Return every record below exactly as written, but leave out the pictures.

::: DATASET ENTRIES :::

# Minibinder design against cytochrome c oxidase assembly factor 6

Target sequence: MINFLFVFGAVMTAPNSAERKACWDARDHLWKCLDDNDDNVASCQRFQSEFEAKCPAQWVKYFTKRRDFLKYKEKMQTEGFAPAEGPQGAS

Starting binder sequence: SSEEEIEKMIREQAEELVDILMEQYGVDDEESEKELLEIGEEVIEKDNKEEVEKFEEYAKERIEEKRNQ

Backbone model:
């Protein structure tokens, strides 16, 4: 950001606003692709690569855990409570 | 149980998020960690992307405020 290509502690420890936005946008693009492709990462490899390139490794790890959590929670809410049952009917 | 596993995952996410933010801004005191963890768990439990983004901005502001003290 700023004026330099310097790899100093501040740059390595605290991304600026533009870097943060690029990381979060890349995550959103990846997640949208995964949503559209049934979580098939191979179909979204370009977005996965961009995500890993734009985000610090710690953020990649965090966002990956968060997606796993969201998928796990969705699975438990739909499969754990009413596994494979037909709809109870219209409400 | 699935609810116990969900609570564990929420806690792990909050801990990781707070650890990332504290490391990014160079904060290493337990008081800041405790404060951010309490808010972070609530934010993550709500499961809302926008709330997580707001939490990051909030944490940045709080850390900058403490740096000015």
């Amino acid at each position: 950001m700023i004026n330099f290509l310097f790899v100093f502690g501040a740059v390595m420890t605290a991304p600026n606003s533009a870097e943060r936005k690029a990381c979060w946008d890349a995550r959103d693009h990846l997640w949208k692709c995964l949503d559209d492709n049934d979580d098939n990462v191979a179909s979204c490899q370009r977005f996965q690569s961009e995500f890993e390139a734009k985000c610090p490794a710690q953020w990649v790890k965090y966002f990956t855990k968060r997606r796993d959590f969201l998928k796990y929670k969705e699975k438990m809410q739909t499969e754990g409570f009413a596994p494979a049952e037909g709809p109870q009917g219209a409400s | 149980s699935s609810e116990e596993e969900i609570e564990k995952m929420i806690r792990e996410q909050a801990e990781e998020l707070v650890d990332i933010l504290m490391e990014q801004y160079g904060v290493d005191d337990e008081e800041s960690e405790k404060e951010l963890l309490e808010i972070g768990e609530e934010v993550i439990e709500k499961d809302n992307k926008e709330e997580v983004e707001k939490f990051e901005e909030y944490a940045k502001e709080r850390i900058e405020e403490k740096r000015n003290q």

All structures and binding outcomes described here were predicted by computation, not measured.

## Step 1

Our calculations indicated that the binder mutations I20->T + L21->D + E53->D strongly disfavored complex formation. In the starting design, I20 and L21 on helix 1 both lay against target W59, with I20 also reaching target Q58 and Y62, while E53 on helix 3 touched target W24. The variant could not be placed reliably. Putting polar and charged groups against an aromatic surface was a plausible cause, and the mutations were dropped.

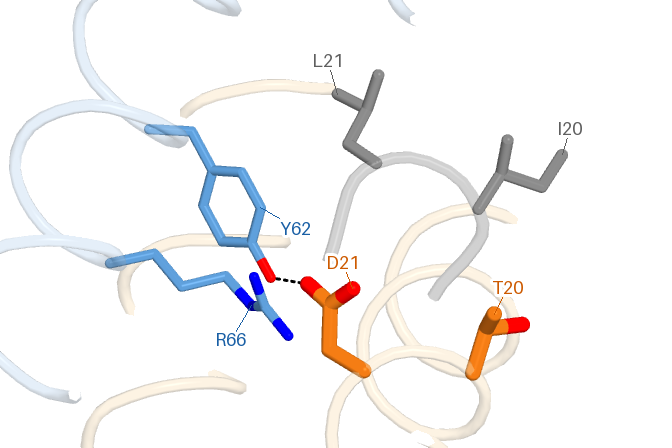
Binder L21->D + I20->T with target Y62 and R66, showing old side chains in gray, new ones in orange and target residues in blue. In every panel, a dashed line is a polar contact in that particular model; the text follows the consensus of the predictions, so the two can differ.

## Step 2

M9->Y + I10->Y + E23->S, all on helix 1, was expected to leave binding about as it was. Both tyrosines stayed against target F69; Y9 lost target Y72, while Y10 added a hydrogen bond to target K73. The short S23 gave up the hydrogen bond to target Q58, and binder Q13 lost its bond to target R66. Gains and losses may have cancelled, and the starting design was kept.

:::

◆ ANSWER FOR THE TASK ◆
# Minibinder design against cytochrome c oxidase assembly factor 6

Target sequence: MINFLFVFGAVMTAPNSAERKACWDARDHLWKCLDDNDDNVASCQRFQSEFEAKCPAQWVKYFTKRRDFLKYKEKMQTEGFAPAEGPQGAS

Starting binder sequence: SSEEEIEKMIREQAEELVDILMEQYGVDDEESEKELLEIGEEVIEKDNKEEVEKFEEYAKERIEEKRNQ

Backbone model:
């Protein structure tokens, strides 16, 4: 950001606003692709690569855990409570 | 149980998020960690992307405020 290509502690420890936005946008693009492709990462490899390139490794790890959590929670809410049952009917 | 596993995952996410933010801004005191963890768990439990983004901005502001003290 700023004026330099310097790899100093501040740059390595605290991304600026533009870097943060690029990381979060890349995550959103990846997640949208995964949503559209049934979580098939191979179909979204370009977005996965961009995500890993734009985000610090710690953020990649965090966002990956968060997606796993969201998928796990969705699975438990739909499969754990009413596994494979037909709809109870219209409400 | 699935609810116990969900609570564990929420806690792990909050801990990781707070650890990332504290490391990014160079904060290493337990008081800041405790404060951010309490808010972070609530934010993550709500499961809302926008709330997580707001939490990051909030944490940045709080850390900058403490740096000015």
């Amino acid at each position: 950001m700023i004026n330099f290509l310097f790899v100093f502690g501040a740059v390595m420890t605290a991304p600026n606003s533009a870097e943060r936005k690029a990381c979060w946008d890349a995550r959103d693009h990846l997640w949208k692709c995964l949503d559209d492709n049934d979580d098939n990462v191979a179909s979204c490899q370009r977005f996965q690569s961009e995500f890993e390139a734009k985000c610090p490794a710690q953020w990649v790890k965090y966002f990956t855990k968060r997606r796993d959590f969201l998928k796990y929670k969705e699975k438990m809410q739909t499969e754990g409570f009413a596994p494979a049952e037909g709809p109870q009917g219209a409400s | 149980s699935s609810e116990e596993e969900i609570e564990k995952m929420i806690r792990e996410q909050a801990e990781e998020l707070v650890d990332i933010l504290m490391e990014q801004y160079g904060v290493d005191d337990e008081e800041s960690e405790k404060e951010l963890l309490e808010i972070g768990e609530e934010v993550i439990e709500k499961d809302n992307k926008e709330e997580v983004e707001k939490f990051e901005e909030y944490a940045k502001e709080r850390i900058e405020e403490k740096r000015n003290q």

All structures and binding outcomes described here were predicted by computation, not measured.

## Step 1

Our calculations indicated that the binder mutations I20->T + L21->D + E53->D strongly disfavored complex formation. In the starting design, I20 and L21 on helix 1 both lay against target W59, with I20 also reaching target Q58 and Y62, while E53 on helix 3 touched target W24. The variant could not be placed reliably. Putting polar and charged groups against an aromatic surface was a plausible cause, and the mutations were dropped.

Binder L21->D + I20->T with target Y62 and R66, showing old side chains in gray, new ones in orange and target residues in blue. In every panel, a dashed line is a polar contact in that particular model; the text follows the consensus of the predictions, so the two can differ.

## Step 2

M9->Y + I10->Y + E23->S, all on helix 1, was expected to leave binding about as it was. Both tyrosines stayed against target F69; Y9 lost target Y72, while Y10 added a hydrogen bond to target K73. The short S23 gave up the hydrogen bond to target Q58, and binder Q13 lost its bond to target R66. Gains and losses may have cancelled, and the starting design was kept.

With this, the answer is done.